But there is a reason, mindless greed. It's not just Apple either, any corporation in that position would squeeze their customer base because of the arrogant belief that the company somehow "deserves" it. Apple has NEVER cared about satisfied customers as people seem to flock to buy their stuff no matter how crappy they are treated afterward. After all, they're just holding it wrong.
McIntosh?
Never heard of it.
At least if you are going to troll, troll properly.
And SD cards are pretty much useless in modern versions of Android, anyway.
DID YOU HEAR ABOUT ICLOUD?
Someone thinks he is smarter then Apple in making profit. Apple knows what they are doing. Thought they need to find a way to invest that money to increase earnings further.
My wife got the 16gb iPhone 6, which she immediately filled up with pictures and videos of our son when she migrated her data to it. I eventually set her up on iCloud which moves the full resolution version of photos and videos off her phone while leaving a thumbnail on the phone itself and download the full version when needed.
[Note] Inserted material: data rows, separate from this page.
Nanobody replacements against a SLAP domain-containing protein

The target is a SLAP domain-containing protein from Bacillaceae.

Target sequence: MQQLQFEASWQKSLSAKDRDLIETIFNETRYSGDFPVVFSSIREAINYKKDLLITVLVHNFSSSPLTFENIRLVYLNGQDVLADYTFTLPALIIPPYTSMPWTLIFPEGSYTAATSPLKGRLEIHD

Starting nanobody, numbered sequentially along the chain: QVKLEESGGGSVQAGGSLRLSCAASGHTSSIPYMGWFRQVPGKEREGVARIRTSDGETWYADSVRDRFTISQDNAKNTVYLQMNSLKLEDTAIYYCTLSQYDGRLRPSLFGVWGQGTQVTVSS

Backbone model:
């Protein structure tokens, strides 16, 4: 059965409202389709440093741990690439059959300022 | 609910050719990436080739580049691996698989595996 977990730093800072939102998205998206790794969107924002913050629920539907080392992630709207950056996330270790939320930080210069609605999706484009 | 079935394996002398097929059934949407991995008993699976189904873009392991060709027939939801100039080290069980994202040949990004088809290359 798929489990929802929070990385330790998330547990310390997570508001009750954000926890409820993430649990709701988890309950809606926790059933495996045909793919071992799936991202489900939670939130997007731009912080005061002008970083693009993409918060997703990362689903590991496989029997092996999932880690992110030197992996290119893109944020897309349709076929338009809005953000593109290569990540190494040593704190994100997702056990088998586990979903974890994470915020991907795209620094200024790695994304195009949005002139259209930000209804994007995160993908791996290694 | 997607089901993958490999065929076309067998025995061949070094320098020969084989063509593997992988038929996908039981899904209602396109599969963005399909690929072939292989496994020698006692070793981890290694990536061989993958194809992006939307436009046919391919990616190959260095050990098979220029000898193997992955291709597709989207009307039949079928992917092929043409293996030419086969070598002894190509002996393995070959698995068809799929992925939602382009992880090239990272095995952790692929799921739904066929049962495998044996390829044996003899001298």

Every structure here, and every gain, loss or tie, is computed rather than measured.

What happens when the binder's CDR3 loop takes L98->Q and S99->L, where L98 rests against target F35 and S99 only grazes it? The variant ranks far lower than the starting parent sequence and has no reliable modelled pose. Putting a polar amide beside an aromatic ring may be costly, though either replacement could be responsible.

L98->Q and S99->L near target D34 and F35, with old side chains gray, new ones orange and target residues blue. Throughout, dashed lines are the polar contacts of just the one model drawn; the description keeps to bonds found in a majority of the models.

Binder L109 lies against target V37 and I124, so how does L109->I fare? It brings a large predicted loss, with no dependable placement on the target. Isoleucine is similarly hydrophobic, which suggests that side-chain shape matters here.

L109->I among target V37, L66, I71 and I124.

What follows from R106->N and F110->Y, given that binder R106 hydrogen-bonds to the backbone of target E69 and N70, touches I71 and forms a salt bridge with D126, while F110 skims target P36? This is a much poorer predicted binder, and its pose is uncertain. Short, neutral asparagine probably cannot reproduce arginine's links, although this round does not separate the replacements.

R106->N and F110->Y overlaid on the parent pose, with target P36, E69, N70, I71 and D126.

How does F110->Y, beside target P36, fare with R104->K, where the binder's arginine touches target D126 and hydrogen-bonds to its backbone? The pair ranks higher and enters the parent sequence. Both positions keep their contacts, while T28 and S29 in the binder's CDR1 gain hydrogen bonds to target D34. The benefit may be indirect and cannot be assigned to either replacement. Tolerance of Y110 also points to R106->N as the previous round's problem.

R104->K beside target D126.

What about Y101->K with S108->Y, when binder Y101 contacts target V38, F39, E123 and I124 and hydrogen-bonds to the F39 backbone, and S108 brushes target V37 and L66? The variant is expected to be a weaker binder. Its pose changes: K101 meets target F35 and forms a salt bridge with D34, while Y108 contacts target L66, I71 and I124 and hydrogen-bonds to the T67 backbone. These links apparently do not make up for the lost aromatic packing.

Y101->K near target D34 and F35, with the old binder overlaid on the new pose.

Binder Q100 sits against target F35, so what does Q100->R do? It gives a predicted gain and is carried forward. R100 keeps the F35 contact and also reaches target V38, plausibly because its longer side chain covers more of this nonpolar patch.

Of course, this costs about $2 a month.
Chewbacon
The Bible is like Wikipedia: written by a bunch of people and verifiable by questionable sources.
Apple doesn't satisfy its customers by providing satisfying products or services, it satisfies them by convincing them they're satisfied with whatever products or services it sells them.
People forget that there is a lot of enterprise use of iPhones and in many cases there is little reason to have more than 16gb on an enterprise phone. Our company buys lots of iPhones and they opt for the less expensive 16gb model.
"Your cost analysis isn't a useful one..."
What is important is not what we think. What is important is what arrives in the minds of the average person, or even 5% of the average. Here is 32GB of storage, twice as much, for $14 delivered. That's retail, not the wholesale price Apple would pay, and includes shipping.
"Only by people who wouldn't buy one anyway. The 16GB model is probably not intended for you. It is intended for people like my Dad..."
That is not the point. People "like your Dad" wouldn't know if the 16GB model is correct for them. Some would buy a 16GB iPhone and discover later it isn't adequate. That would be a VERY painful discovery. People who have painful experiences with Apple products will be intense at selling the negatives and become a POWERFUL negative advertising force.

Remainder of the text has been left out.